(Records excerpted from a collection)
= Beginning of Section =

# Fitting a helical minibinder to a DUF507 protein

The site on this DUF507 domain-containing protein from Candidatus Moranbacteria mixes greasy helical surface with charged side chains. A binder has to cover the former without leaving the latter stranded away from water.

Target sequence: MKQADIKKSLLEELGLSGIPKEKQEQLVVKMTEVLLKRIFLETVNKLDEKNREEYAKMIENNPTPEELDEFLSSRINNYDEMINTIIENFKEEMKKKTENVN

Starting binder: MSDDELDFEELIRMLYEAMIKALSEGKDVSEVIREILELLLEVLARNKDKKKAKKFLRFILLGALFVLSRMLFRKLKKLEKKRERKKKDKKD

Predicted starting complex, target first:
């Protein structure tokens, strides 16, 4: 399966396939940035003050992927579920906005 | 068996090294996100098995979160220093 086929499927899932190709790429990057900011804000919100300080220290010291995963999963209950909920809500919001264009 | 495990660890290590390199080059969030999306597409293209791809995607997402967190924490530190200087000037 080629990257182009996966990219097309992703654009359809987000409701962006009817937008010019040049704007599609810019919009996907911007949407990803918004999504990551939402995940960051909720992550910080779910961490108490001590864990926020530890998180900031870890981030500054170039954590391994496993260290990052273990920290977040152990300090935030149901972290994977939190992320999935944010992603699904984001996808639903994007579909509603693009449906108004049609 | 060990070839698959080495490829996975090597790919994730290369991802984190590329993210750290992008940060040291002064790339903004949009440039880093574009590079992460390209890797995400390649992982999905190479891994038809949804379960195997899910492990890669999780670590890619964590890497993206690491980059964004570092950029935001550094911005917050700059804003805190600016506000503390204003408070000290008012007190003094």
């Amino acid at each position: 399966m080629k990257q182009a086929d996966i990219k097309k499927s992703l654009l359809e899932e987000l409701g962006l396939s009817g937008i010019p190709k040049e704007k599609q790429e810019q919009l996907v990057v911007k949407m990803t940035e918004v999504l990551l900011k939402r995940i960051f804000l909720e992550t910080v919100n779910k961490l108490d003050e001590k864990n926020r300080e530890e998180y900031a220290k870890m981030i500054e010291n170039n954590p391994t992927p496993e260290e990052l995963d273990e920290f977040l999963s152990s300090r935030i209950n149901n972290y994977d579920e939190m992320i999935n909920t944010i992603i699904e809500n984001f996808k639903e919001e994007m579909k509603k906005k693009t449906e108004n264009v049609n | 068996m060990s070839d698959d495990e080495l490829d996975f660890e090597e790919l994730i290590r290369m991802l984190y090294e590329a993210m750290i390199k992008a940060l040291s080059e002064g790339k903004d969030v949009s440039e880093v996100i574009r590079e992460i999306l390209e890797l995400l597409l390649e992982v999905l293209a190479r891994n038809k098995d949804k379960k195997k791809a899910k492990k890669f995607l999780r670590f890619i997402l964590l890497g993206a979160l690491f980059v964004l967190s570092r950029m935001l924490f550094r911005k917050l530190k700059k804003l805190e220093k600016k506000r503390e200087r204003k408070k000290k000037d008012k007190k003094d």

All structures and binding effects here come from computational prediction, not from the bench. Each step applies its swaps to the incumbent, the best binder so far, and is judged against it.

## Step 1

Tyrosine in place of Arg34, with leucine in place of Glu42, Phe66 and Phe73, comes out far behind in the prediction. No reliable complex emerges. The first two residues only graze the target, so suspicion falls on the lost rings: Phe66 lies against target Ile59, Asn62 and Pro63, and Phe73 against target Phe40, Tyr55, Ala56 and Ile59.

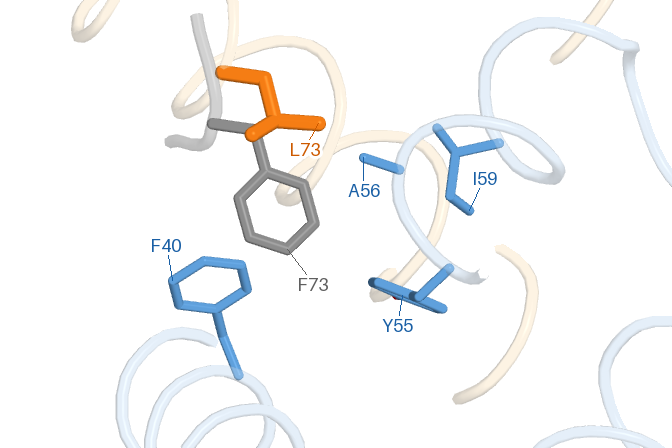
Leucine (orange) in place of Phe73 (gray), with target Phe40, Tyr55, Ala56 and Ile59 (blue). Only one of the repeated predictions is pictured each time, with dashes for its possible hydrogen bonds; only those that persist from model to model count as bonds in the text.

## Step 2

= End of Section =

Problem details :: Retype the first line of the entries and every line after it, please, through the line that contains "Predicted starting complex, target". Add nothing.

Solution ::
# Fitting a helical minibinder to a DUF507 protein

The site on this DUF507 domain-containing protein from Candidatus Moranbacteria mixes greasy helical surface with charged side chains. A binder has to cover the former without leaving the latter stranded away from water.

Target sequence: MKQADIKKSLLEELGLSGIPKEKQEQLVVKMTEVLLKRIFLETVNKLDEKNREEYAKMIENNPTPEELDEFLSSRINNYDEMINTIIENFKEEMKKKTENVN

Starting binder: MSDDELDFEELIRMLYEAMIKALSEGKDVSEVIREILELLLEVLARNKDKKKAKKFLRFILLGALFVLSRMLFRKLKKLEKKRERKKKDKKD

Predicted starting complex, target first:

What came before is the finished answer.